N-grams — frequency lists of multiword expressions (MWEs) or lexical bundles
The n-gram tool produces frequency lists of sequences of tokens. N-grams are also called multi-word expressions (or MWEs) or lexical bundles. The user has a choice of filtering options including regular expressions to specify in detail which n-grams should have their frequency generated. N-grams can be generated on any attribute with word and lemma being the most frequently used ones.
How to use n-grams
Hover the mouse over icons, controls and other elements to display the tooltips. Click the highlighted words to learn bout the functions and settings.
How do n-grams work?
N-grams are composed of tokens, this is why don’t like is a trigram and will be displayed as do n’t like. (In a concordance, don’t will be displayed without a space but also treated as two tokens.)
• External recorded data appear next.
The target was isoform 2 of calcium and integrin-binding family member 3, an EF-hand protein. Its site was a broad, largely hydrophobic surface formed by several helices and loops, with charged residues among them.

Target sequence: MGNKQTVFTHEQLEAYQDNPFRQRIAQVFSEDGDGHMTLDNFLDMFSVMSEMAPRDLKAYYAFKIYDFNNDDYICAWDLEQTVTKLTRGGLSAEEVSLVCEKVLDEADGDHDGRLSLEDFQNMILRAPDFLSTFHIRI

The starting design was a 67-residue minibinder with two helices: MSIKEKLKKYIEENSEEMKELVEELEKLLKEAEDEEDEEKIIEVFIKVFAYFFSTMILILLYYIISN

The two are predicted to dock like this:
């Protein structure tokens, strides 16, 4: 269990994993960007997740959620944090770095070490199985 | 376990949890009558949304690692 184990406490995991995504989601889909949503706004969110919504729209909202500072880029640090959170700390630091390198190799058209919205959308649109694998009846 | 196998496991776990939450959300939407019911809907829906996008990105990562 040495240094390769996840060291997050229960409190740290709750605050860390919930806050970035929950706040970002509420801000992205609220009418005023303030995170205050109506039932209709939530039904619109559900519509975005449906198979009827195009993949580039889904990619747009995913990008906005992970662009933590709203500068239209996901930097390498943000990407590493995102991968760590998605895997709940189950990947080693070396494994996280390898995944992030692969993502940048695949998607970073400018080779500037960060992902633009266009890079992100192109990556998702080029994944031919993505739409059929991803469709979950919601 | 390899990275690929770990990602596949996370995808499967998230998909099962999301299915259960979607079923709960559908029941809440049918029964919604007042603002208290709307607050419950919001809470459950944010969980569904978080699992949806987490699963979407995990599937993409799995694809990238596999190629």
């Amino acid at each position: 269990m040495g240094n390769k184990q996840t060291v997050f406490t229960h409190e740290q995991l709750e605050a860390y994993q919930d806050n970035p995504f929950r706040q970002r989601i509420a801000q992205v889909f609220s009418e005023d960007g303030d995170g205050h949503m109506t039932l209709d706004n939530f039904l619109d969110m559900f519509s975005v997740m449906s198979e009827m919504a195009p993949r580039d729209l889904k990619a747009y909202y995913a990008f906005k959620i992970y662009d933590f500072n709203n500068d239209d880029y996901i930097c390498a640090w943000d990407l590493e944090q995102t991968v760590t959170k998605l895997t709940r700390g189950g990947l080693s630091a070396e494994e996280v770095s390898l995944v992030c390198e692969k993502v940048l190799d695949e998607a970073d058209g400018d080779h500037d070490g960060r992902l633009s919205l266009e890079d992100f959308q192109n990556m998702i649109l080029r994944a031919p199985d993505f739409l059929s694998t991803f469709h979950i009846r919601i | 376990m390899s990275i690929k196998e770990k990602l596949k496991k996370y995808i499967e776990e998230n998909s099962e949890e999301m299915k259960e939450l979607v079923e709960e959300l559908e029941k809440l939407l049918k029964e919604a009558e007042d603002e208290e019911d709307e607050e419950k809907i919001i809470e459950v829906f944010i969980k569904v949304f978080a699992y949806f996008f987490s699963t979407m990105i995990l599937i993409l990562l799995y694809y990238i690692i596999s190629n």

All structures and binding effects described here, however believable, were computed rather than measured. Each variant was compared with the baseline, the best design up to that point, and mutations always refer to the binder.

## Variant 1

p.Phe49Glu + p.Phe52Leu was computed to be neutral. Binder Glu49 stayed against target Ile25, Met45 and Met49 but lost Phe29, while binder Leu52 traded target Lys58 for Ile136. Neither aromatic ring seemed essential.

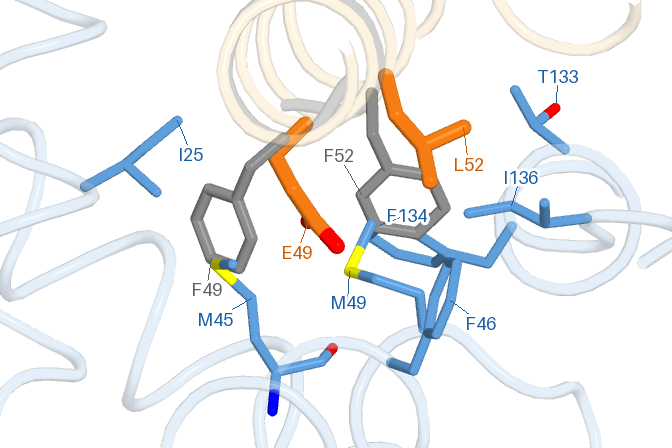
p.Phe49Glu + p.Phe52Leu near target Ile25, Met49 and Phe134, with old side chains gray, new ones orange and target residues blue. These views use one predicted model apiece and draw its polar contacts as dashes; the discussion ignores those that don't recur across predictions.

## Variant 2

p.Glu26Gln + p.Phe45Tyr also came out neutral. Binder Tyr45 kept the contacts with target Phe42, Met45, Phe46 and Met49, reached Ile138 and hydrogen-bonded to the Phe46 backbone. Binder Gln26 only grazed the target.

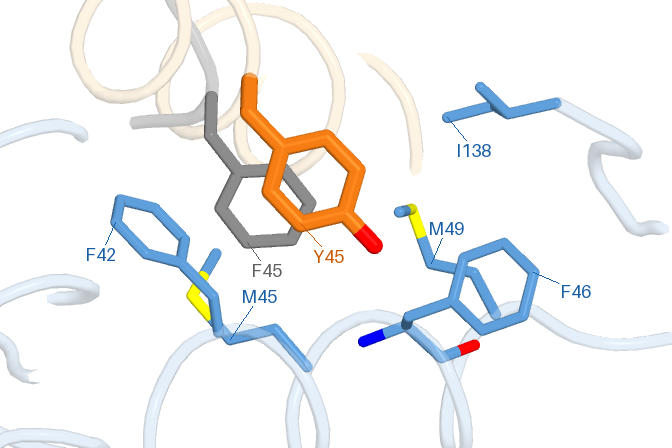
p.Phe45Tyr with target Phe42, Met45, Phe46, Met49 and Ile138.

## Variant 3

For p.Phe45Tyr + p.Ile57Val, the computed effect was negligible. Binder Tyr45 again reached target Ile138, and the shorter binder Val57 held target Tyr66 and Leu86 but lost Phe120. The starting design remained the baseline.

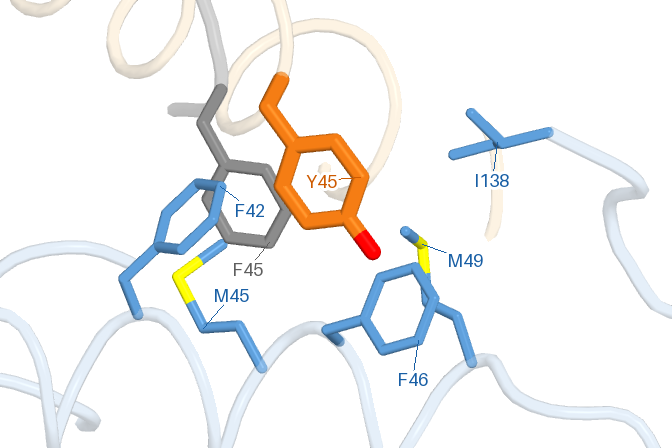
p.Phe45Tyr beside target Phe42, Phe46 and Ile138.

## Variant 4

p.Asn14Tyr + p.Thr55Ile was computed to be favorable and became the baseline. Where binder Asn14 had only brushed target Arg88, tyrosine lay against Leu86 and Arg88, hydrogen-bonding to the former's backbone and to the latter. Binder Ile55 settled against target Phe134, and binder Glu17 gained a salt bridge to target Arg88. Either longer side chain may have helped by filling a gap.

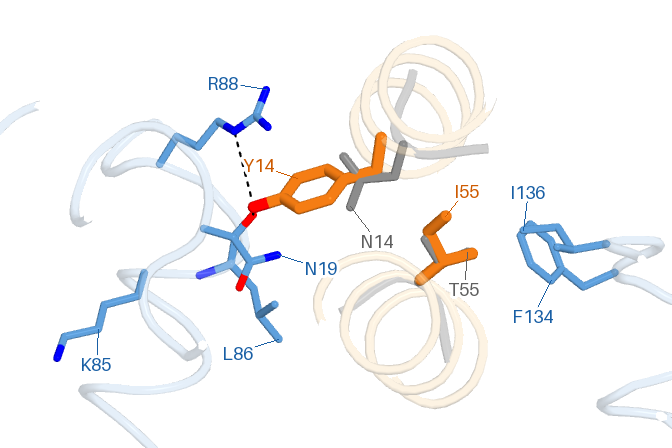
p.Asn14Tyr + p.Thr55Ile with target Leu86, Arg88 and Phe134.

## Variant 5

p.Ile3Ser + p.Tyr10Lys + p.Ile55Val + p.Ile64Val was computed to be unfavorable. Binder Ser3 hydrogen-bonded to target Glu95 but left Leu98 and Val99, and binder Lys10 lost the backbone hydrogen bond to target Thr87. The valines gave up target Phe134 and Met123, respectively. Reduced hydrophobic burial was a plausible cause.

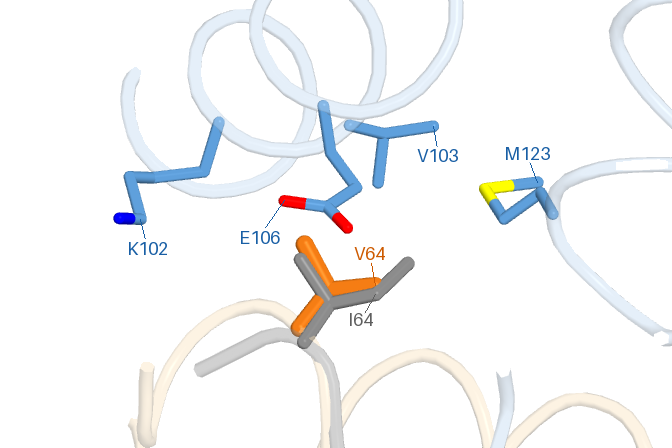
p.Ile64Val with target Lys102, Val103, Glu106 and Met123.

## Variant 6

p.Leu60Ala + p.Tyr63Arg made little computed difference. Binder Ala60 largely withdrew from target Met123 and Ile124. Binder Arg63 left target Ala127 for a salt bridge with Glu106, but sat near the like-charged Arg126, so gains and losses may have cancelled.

The result can be limited by minimum and maximum frequency. By default, low-frequency n-grams are excluded. Use the advanced tab to change this.
Regular expressions can be used to define complex criteria for the n-grams that should be included in the frequency list. When using regular expressions, the whole n-gram is treated as one continuous sequence of characters which also includes spaces.
There are two versions of the starting, ending and containing filters. One for filtering by characters (letters) appearing anywhere inside an n-gram and one for filtering by complete words, i.e. what is found between two spaces.
When generating n-grams from very large corpora, only the first 1 billion tokens from the corpus are used for generating the n-gram list. If the corpus is larger, the rest of the corpus will not be reflected. This is a technical limitation which cannot be overcome. An n-gram list generated from the whole corpus can be produced at a fee. Contact Sketch Engine.
Requirements for the n-grams to work well
N-grams will work with any corpus as long as it is tokenized. Lemma or tag n-grams will only be available for lemmatized and tagged corpora. Tokenization, lemmatization and tagging are carried out automatically upon uploading files to Sketch Engine provided the language is supported.
Speed and corpus size
Sketch Engine is designed specifically to handle very large corpora with speed. Generating an n-gram list is a matter of a second or two. Wordlists from large multi-billion-word corpora can take several seconds to complete. The use of very complex regular expressions may slow the process down considerably.